Fig.  10 The rock was down the cliff but how to get the excavator down was next problem.  Must also consider, how to get it back out upon completion!!

Fig.  11 Where additional vegetation was needed, we installed live willow branches, which had been soaking in the creek, as Live Siltation.  Live Siltation combined with Longitudinal Stone Toe is the most cost-effective practice,

Fig.  12 Live Siltation and Live Eyebrows are revegetation techniques which cause localized “roughness” – The high stream flow will dissipate energy on the willows instead of “eating” the bank !!

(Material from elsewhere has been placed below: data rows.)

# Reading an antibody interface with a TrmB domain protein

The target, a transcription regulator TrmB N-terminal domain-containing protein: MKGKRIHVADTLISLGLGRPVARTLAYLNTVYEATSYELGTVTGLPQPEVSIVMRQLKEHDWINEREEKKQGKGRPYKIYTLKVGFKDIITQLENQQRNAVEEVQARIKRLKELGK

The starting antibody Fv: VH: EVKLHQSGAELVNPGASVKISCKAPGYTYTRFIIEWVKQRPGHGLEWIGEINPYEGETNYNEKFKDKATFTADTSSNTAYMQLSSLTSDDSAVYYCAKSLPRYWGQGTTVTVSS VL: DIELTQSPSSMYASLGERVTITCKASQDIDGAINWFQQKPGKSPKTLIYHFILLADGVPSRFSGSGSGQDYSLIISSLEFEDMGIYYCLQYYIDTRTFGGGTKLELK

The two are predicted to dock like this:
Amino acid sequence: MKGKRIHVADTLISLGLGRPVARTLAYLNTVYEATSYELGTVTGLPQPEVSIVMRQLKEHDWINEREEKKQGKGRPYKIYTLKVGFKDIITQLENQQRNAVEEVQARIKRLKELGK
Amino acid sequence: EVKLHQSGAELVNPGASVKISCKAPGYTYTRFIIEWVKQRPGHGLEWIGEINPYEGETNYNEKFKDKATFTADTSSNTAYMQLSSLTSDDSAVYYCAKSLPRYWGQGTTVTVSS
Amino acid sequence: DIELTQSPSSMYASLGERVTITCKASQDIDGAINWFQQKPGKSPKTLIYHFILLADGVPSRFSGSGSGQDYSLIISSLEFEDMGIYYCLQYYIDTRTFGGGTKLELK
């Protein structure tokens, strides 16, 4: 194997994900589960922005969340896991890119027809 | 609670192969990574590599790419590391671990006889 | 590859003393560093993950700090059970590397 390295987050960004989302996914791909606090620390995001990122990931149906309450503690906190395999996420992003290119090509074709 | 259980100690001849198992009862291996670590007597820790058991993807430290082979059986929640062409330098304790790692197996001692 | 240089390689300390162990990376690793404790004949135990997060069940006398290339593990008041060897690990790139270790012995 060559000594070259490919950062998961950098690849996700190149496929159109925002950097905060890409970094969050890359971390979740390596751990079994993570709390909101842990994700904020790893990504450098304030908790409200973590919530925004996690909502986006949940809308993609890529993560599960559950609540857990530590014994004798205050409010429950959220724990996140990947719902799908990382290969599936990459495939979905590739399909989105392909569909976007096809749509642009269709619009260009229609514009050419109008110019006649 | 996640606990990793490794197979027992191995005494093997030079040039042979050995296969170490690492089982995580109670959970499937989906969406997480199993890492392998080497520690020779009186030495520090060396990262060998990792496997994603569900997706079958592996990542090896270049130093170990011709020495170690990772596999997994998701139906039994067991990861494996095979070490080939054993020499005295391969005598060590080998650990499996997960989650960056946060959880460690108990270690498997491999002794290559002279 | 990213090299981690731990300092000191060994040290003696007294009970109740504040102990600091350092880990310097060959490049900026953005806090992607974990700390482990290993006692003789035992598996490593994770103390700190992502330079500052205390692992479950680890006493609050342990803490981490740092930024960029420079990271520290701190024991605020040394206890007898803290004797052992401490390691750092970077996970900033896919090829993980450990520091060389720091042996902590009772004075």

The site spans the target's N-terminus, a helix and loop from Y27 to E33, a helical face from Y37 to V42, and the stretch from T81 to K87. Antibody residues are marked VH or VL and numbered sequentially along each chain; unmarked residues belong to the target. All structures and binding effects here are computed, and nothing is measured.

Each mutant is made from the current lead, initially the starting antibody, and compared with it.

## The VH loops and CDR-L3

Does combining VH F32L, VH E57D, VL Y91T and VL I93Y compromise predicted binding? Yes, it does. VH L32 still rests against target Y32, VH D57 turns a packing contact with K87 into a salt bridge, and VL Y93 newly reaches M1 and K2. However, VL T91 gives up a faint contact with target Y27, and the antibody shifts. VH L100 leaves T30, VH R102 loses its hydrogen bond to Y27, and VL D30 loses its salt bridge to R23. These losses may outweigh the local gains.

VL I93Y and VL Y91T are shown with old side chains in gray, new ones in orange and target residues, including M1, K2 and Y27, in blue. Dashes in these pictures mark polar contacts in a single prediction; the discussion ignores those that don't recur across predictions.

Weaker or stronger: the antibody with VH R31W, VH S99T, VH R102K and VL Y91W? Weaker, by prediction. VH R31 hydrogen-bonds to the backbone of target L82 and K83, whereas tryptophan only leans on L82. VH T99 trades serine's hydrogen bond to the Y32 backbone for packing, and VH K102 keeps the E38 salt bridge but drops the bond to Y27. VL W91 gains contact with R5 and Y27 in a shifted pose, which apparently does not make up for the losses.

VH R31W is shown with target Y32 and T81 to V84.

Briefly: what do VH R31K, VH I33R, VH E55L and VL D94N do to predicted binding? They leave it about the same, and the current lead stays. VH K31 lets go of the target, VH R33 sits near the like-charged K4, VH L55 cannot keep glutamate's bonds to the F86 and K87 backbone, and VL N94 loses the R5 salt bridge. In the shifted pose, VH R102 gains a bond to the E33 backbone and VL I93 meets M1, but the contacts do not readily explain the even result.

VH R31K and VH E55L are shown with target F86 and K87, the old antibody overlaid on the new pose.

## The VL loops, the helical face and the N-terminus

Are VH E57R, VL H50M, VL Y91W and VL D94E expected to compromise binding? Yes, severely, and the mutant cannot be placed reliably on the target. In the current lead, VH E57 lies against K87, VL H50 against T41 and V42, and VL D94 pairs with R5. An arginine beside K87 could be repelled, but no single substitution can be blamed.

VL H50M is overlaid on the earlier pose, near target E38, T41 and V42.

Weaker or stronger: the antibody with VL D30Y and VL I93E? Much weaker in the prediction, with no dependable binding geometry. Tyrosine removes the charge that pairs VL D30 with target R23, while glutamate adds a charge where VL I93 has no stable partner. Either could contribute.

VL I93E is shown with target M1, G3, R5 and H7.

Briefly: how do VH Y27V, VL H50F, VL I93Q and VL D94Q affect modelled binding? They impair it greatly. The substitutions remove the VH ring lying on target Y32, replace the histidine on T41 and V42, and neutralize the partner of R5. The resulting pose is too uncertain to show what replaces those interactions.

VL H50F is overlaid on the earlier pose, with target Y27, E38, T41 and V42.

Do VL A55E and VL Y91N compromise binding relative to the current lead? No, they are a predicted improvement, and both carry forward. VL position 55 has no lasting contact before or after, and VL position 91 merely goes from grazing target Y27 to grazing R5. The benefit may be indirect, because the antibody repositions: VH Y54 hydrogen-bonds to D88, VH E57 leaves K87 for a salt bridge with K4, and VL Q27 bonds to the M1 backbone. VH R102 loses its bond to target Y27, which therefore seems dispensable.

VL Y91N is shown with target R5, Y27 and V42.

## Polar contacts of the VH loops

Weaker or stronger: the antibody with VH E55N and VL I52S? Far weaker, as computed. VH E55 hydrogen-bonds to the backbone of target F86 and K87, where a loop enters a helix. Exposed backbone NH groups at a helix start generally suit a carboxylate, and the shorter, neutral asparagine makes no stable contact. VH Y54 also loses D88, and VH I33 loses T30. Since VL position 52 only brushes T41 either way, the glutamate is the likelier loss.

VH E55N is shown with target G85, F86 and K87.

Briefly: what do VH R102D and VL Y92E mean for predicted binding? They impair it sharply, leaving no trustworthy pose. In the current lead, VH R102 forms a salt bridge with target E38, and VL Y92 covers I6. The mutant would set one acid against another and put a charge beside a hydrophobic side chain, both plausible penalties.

Fig.  13 Looking at and managing stream energy is like having a high energy dog.  If I don’t toss Bear a stick or rock, he will soon be eating my socks.  So ask yourself, have you given your stream willow shrubs, LWD, or gravel to pick up and transport? Is roughness available?

Fig.  14 Self adjusting rock gradations allowed the placement of protective stone around existing plants

Fig.  15  This project afforded 300-LF bank protection in an environmentally-sensitive way.  Ultimately, by intentionally restoring stream function, we were able to design, permit and build at about 1/3 the cost of riprap.  This finding is consistent with ESenSS.  Note upstream-angled Bendway Weir.  The BW will be under water during high flows but redirect the flows, like an airfoil, toward the center of channel.

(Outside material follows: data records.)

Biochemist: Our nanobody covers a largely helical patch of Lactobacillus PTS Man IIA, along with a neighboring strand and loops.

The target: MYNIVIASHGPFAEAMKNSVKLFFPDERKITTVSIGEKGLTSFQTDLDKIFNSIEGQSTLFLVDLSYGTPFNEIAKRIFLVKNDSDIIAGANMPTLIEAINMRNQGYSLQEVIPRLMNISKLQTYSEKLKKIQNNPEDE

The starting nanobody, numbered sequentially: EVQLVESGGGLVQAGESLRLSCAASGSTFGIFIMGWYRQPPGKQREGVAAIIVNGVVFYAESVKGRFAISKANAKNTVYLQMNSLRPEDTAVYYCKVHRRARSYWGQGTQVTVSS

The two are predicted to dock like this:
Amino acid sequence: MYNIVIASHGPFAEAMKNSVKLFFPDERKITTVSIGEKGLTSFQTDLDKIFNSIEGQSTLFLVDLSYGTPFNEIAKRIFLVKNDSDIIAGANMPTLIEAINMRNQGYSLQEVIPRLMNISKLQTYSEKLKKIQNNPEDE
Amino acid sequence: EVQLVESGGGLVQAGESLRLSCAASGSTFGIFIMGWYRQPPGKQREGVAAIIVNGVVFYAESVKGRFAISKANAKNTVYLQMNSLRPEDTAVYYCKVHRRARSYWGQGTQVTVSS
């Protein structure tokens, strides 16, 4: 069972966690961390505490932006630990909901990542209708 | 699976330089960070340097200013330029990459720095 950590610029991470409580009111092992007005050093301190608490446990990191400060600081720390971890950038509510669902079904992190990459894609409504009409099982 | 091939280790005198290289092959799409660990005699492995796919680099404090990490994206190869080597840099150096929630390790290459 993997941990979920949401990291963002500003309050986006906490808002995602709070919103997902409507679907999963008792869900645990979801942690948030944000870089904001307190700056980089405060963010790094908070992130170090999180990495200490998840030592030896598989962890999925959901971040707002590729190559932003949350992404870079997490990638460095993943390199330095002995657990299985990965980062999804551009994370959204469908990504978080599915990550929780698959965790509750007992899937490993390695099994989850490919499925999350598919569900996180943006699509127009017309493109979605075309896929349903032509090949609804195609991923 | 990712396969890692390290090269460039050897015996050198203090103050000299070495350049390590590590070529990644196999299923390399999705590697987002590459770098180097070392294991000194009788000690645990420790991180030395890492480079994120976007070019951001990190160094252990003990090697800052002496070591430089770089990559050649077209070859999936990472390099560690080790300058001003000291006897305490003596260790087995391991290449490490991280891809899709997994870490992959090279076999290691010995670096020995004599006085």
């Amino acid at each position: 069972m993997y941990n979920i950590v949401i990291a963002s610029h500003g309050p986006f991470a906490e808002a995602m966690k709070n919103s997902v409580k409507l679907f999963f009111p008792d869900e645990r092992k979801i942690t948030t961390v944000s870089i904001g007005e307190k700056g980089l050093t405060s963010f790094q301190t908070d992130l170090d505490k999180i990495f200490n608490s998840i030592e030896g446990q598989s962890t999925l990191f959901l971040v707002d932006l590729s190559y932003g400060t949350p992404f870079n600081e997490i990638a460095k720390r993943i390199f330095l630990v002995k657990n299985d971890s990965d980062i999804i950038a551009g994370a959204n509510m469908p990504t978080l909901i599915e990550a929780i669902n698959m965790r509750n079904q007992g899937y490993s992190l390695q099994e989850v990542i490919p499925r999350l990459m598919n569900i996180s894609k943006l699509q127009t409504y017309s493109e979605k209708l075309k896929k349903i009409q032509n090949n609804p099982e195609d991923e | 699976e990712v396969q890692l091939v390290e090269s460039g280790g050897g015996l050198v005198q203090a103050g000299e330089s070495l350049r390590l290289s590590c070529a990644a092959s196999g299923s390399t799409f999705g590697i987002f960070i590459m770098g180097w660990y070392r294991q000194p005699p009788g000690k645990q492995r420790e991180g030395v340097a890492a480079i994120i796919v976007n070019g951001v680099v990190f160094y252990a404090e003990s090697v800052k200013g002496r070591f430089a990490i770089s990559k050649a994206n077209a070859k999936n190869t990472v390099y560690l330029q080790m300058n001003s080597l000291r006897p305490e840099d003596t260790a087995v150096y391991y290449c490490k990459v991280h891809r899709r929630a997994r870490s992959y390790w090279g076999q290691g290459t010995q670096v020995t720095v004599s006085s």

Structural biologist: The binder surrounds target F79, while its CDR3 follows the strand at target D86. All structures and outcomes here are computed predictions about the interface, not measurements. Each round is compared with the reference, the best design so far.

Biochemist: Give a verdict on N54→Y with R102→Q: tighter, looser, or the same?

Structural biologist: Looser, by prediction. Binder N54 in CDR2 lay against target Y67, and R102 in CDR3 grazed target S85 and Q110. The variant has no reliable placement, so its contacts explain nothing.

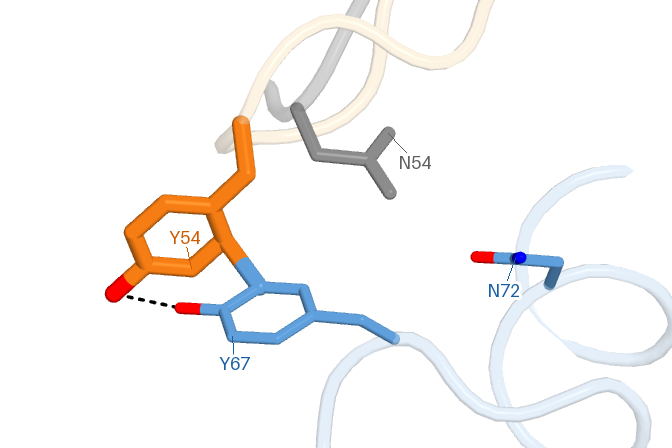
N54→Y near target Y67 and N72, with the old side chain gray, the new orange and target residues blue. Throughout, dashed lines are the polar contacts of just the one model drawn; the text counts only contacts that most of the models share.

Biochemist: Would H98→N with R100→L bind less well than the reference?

Fig.  15 Flood terrace upon completion, Oct. 1, 2017

Fig.  16 The same flood terrace view taken in March 12, 2019.  This terrace had been under water, experiencing about 6-8 fps, for the last three weeks.

Fig.  17  Site nearly completed in 2017

Fig.  18  Photo taken March, 2019 after inundation by very high flows

Fig.  19 Here is the upstream Bendway Weir in 2017.

Fig.  20 This photo, taken March 2019, after 16 months, show the Bend Way is still functioning!  And Bear is dissipating his energy on a stone!